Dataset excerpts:
________________

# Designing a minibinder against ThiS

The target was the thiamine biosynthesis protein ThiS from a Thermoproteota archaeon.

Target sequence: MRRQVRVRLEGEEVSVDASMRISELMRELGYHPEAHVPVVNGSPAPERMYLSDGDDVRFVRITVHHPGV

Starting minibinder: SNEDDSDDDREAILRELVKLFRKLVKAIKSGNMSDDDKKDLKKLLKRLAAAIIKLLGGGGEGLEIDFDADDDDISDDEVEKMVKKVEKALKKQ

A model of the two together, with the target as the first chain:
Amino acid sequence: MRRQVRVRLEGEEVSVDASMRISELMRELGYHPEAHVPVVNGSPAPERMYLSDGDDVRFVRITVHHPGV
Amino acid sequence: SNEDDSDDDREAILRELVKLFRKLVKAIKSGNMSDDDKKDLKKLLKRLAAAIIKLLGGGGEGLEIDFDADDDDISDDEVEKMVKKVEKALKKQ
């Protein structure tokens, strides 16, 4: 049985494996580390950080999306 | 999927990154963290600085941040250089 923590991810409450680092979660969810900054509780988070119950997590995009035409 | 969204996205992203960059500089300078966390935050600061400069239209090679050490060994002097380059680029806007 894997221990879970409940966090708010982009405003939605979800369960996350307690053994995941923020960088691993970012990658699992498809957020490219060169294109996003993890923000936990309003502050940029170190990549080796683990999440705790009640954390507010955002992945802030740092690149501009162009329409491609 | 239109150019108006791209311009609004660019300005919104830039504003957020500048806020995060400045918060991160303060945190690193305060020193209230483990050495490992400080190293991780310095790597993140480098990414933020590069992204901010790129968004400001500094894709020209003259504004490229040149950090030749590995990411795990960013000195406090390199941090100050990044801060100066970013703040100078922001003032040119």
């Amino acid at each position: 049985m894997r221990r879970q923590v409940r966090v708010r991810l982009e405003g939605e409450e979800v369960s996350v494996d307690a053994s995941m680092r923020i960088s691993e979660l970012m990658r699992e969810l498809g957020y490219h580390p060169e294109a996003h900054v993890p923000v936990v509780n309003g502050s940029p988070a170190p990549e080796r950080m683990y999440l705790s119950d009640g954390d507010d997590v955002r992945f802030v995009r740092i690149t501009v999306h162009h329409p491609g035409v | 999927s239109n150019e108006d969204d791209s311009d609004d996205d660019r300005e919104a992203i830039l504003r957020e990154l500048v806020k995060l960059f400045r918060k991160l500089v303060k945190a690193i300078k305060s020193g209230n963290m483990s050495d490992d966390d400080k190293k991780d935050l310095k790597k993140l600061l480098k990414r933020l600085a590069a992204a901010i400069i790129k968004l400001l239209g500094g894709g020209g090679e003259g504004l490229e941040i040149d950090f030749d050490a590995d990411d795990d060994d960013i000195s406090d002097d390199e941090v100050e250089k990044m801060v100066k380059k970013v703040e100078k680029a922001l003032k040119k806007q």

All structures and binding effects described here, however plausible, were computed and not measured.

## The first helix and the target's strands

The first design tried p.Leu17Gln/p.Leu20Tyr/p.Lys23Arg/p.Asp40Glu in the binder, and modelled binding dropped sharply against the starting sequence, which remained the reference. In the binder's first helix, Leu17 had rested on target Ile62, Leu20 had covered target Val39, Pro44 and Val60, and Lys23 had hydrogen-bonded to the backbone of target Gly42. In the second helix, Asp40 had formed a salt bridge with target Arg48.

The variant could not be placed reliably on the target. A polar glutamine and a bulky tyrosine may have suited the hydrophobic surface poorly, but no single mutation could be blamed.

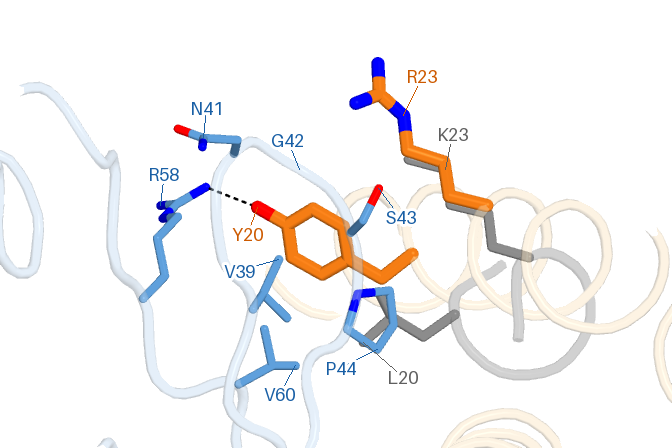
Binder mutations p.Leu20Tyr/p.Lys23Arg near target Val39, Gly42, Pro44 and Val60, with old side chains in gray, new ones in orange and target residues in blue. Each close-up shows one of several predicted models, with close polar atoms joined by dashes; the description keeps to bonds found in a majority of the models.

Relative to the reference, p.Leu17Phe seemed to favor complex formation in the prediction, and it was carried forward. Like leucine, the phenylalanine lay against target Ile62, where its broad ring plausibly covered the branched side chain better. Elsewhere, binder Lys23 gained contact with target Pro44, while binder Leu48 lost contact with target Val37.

________________

**Exercise aim:** Look above for every line with the word "MRRQVRVRLEGEEVSVDASMRISELMRELGYHPEAHVPVVNGSPAPERMYLSDGDDVRFVRITVHHPGV" and copy it.

**Solution for this exercise:**
Target sequence: MRRQVRVRLEGEEVSVDASMRISELMRELGYHPEAHVPVVNGSPAPERMYLSDGDDVRFVRITVHHPGV
Amino acid sequence: MRRQVRVRLEGEEVSVDASMRISELMRELGYHPEAHVPVVNGSPAPERMYLSDGDDVRFVRITVHHPGV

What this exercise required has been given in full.